====== Entries shown ======

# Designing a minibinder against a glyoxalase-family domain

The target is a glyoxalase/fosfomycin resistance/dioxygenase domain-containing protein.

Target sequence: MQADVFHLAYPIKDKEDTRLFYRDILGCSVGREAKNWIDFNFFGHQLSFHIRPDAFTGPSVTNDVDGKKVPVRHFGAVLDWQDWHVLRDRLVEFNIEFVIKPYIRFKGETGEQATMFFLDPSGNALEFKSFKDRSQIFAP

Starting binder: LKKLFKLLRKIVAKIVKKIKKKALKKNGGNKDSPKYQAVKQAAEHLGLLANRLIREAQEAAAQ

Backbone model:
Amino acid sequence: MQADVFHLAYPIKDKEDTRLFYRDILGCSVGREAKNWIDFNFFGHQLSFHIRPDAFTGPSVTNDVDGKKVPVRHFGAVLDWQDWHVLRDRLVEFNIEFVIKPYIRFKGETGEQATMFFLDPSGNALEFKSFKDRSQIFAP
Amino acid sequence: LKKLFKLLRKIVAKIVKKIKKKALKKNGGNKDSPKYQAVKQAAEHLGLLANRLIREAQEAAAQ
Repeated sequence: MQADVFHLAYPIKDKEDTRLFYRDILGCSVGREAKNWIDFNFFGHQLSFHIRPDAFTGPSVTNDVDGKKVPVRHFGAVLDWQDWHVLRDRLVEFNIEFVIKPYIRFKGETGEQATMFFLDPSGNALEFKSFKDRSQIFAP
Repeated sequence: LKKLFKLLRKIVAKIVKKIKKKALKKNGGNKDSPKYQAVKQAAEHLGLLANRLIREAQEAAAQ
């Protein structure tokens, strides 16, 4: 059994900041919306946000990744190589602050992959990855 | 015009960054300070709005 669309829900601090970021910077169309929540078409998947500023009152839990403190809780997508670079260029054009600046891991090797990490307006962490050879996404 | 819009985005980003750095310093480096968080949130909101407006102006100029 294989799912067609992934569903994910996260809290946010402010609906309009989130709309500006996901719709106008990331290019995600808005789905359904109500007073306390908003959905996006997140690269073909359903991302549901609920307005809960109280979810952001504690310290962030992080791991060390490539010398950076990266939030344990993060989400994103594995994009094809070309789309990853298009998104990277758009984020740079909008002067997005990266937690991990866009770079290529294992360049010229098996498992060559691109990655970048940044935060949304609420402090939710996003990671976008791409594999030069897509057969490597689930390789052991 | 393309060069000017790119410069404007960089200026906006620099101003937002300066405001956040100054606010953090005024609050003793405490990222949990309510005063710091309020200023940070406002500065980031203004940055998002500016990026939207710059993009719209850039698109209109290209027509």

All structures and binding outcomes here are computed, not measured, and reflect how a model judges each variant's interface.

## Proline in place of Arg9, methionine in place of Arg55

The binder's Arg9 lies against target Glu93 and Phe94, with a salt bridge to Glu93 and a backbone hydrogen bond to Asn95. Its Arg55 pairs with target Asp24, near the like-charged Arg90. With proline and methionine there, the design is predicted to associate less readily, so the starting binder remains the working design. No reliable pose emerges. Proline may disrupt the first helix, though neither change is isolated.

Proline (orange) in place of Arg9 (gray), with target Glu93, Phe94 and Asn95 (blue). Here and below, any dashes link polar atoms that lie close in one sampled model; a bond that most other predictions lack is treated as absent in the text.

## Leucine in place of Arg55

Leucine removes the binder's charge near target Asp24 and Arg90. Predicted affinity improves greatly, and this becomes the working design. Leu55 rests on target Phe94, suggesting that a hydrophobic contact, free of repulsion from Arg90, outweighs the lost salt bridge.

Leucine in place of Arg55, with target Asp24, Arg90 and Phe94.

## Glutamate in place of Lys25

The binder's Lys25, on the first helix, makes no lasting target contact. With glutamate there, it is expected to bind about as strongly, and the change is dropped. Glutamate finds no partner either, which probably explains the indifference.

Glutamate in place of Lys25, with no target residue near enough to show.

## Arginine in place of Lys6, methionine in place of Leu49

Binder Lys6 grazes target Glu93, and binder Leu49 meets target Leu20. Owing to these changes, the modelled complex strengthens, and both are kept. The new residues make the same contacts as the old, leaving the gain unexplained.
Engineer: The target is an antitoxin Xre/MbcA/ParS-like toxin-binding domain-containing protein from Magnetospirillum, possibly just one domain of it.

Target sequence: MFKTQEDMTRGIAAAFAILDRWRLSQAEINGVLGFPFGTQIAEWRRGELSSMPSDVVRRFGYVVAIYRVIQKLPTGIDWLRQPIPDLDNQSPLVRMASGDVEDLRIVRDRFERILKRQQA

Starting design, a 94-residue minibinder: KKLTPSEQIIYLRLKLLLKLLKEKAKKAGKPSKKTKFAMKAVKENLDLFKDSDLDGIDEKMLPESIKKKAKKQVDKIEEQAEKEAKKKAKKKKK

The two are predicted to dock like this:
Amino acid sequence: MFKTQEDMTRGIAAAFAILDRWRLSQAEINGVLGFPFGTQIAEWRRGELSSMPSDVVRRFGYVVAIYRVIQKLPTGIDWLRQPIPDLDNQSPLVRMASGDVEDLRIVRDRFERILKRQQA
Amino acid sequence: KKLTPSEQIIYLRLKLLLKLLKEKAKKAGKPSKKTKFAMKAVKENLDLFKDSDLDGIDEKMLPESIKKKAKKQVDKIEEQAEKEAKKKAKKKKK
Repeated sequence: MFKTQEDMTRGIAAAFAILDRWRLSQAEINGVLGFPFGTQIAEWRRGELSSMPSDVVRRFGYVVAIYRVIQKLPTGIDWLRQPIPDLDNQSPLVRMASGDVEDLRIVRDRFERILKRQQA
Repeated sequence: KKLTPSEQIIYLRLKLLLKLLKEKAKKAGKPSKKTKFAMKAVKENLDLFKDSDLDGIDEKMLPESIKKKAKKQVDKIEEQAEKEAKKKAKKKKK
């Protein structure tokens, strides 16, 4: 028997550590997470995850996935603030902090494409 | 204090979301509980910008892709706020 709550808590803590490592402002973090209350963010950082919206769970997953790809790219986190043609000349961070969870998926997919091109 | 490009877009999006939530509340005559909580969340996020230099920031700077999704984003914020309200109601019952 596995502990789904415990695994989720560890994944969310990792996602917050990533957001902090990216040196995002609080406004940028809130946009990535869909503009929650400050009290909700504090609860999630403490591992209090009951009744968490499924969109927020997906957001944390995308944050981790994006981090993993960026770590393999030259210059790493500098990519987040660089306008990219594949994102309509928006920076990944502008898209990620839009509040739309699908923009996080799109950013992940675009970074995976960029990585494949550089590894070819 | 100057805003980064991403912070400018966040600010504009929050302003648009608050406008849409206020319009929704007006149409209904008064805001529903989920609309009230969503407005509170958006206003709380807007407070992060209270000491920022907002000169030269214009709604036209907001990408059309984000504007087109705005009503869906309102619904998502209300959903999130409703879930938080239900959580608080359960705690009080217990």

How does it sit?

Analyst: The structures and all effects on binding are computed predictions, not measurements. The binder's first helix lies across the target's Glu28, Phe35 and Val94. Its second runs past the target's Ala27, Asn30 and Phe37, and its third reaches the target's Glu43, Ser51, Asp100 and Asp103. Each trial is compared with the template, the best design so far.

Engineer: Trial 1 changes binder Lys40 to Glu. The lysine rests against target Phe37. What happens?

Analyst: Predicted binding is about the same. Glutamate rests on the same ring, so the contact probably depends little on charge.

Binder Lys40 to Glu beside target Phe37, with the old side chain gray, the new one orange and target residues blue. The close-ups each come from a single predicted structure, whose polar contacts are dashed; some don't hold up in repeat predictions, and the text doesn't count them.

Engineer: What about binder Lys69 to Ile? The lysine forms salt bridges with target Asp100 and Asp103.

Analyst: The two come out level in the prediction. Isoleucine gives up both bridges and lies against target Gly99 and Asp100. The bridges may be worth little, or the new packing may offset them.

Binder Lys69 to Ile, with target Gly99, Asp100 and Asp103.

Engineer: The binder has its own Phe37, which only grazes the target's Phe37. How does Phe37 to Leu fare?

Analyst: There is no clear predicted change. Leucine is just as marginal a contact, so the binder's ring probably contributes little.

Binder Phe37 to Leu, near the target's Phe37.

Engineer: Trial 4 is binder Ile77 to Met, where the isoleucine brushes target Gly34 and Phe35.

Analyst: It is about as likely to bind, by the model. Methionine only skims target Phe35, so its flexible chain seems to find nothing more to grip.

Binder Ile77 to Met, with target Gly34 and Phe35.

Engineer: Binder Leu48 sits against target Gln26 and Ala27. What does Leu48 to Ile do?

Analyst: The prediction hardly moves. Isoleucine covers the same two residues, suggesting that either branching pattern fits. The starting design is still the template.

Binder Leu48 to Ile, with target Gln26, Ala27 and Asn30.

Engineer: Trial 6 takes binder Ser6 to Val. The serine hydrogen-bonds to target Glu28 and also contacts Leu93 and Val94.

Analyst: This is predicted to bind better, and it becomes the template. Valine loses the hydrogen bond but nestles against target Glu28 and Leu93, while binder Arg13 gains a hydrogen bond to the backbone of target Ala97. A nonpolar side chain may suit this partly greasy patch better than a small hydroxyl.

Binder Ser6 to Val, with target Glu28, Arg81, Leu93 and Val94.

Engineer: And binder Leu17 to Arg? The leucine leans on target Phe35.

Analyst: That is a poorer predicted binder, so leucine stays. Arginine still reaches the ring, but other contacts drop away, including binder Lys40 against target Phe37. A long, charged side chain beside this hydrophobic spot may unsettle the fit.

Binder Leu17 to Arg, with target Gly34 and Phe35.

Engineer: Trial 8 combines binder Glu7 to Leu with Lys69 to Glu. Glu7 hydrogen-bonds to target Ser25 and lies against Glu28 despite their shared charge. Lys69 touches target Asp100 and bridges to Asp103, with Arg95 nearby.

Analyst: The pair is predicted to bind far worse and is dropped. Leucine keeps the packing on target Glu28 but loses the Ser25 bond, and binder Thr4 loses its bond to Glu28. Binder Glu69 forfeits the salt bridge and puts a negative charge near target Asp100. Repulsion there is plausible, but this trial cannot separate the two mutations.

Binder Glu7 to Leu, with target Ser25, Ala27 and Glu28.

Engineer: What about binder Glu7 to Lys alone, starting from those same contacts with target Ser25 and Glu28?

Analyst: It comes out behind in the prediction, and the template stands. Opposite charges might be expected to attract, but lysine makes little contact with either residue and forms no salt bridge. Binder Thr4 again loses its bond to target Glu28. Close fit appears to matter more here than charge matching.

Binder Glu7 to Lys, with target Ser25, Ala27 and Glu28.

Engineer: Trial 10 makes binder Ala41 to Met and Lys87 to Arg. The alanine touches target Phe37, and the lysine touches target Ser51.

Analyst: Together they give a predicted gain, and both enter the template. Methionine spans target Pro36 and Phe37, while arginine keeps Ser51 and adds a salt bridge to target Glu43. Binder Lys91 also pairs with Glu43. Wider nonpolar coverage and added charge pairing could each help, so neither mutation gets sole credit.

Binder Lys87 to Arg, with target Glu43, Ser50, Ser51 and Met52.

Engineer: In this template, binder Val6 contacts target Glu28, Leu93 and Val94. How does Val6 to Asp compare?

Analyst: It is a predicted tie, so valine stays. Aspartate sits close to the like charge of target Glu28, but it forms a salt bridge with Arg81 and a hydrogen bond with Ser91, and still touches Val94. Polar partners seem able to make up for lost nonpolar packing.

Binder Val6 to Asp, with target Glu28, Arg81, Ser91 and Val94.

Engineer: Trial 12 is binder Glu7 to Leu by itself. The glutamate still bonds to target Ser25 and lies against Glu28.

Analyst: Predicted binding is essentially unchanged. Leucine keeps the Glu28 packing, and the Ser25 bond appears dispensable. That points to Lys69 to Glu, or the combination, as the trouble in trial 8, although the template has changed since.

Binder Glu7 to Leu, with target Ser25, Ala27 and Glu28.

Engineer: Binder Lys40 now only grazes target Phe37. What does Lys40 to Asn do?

======

* [Aim of the exercise]: Read the entries and select each line where the word "containing" is found.

* [Response to the exercise]:
The target is a glyoxalase/fosfomycin resistance/dioxygenase domain-containing protein.
Engineer: The target is an antitoxin Xre/MbcA/ParS-like toxin-binding domain-containing protein from Magnetospirillum, possibly just one domain of it.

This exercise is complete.